Fig. 3.1 Left pleural effusion (tuberculous pleuritis) with characteristic meniscus shape. No other abnormality.


image


Fig. 3.2 Bilateral, freely mobile pleural effusions with and without pneumothorax. On the left side, the pleural fluid has a meniscus shape, while on the right side it is strictly horizontal due to pneumothorax.


image


Fig. 3.3 Bilateral pleural effusion in a newborn (due to heart failure) as seen in supine position. There is a slight increase in the density of the right hemithorax, where the amount of fluid is greater and there is more replacement collapse of the lung, The layer of fluid in the pleural space is widest near the pulmonary apices. Major fissures are demonstrated because fluid enters into the lateral aspect of the fissures (arrows).
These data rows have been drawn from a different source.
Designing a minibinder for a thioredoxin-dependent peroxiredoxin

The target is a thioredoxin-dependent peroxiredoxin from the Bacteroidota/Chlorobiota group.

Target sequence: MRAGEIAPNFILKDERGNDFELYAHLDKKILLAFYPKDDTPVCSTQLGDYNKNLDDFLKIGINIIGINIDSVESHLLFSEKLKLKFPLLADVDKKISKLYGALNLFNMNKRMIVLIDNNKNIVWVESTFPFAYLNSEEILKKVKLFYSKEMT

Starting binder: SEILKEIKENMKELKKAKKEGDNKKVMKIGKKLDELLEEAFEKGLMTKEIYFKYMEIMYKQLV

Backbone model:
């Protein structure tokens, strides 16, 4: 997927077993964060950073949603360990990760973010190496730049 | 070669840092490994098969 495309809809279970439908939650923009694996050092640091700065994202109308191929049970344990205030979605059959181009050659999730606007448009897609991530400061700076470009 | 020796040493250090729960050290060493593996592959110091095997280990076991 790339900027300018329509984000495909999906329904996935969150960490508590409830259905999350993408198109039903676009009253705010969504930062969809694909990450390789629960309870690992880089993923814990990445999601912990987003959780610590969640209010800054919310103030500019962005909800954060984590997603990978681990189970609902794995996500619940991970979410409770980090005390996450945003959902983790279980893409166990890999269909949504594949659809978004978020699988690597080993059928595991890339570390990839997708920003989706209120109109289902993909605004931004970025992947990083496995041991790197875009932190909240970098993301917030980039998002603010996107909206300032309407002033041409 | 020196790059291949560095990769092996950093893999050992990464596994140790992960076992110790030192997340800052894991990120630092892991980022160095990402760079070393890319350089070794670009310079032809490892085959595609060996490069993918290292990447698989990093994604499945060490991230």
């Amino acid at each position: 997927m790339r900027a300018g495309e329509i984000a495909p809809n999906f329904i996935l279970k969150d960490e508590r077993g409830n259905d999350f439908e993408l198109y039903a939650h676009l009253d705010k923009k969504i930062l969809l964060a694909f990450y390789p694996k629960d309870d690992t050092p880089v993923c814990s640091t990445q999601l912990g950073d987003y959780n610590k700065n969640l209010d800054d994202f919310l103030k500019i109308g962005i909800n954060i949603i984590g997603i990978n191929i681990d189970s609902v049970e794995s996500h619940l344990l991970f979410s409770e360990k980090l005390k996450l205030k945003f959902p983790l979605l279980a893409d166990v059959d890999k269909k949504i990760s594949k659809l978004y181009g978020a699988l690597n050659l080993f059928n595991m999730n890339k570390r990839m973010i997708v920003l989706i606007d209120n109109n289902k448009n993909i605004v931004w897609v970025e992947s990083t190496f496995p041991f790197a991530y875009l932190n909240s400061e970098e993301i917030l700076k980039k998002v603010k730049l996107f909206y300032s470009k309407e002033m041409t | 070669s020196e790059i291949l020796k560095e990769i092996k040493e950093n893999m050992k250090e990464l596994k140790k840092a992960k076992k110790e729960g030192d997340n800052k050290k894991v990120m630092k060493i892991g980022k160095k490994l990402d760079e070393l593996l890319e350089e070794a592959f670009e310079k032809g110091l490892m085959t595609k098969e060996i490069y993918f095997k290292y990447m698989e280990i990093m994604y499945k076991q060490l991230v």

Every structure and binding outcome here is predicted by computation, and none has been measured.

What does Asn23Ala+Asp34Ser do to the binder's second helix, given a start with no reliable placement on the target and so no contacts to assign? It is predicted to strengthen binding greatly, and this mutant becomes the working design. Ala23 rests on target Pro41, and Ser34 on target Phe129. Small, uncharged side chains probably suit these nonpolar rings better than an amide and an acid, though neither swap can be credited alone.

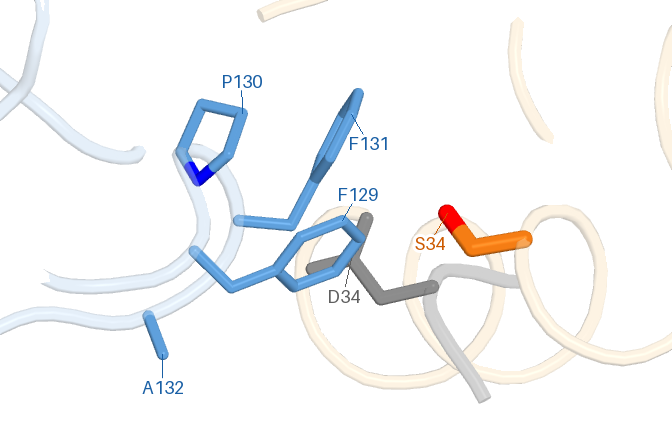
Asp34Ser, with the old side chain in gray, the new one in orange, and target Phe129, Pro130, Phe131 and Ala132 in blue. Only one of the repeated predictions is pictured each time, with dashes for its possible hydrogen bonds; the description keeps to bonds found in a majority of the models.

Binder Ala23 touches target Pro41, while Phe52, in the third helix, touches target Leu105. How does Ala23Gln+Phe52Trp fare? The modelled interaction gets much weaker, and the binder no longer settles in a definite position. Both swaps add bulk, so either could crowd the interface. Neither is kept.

Atypical distribution of pleural fluid may indicate localized parenchymal disease as well as pleural disease. In the region of parenchymal disease, the elastic recoil is decreased and fluid is attracted to those areas of the thorax where retraction force is greatest, e.g., where lung tissue is normal. Pleural fluid may simulate atelectasis or consolidation (Figs. 3.4 and 1.5). Lateral decubitus view may help in visualizing the underlying parenchymal changes by redistributing the fluid. Infrapulmonary (subpulmonary) pleural effusion (Fig. 3.6) without blunted costophrenic angles may represent a phenomenon of altered pulmonary recoil, but it is also seen with apparently normal lung. Although the lateral decubitus view is the best way of demonstrating an infrapulmonary fluid collection, it is important to know the following signs commonly present in erect films to raise suspicion of infrapulmonary effusion:


1. Infrapulmonary fluid is more common on the right; it can be bilateral.


2. In posteroanterior projection, the peak of the pseudodiaphragmatic configuration is lateral to that of the normal hemidiaphragm.


3. On the left side, there is an increased distance between the lung base and the gastric air bubble (this also occurs with gastric tumors and interposition of the liver or spleen) (Fig. 3.6). An indentation on the gastric air bubble represents the depressed diaphragm.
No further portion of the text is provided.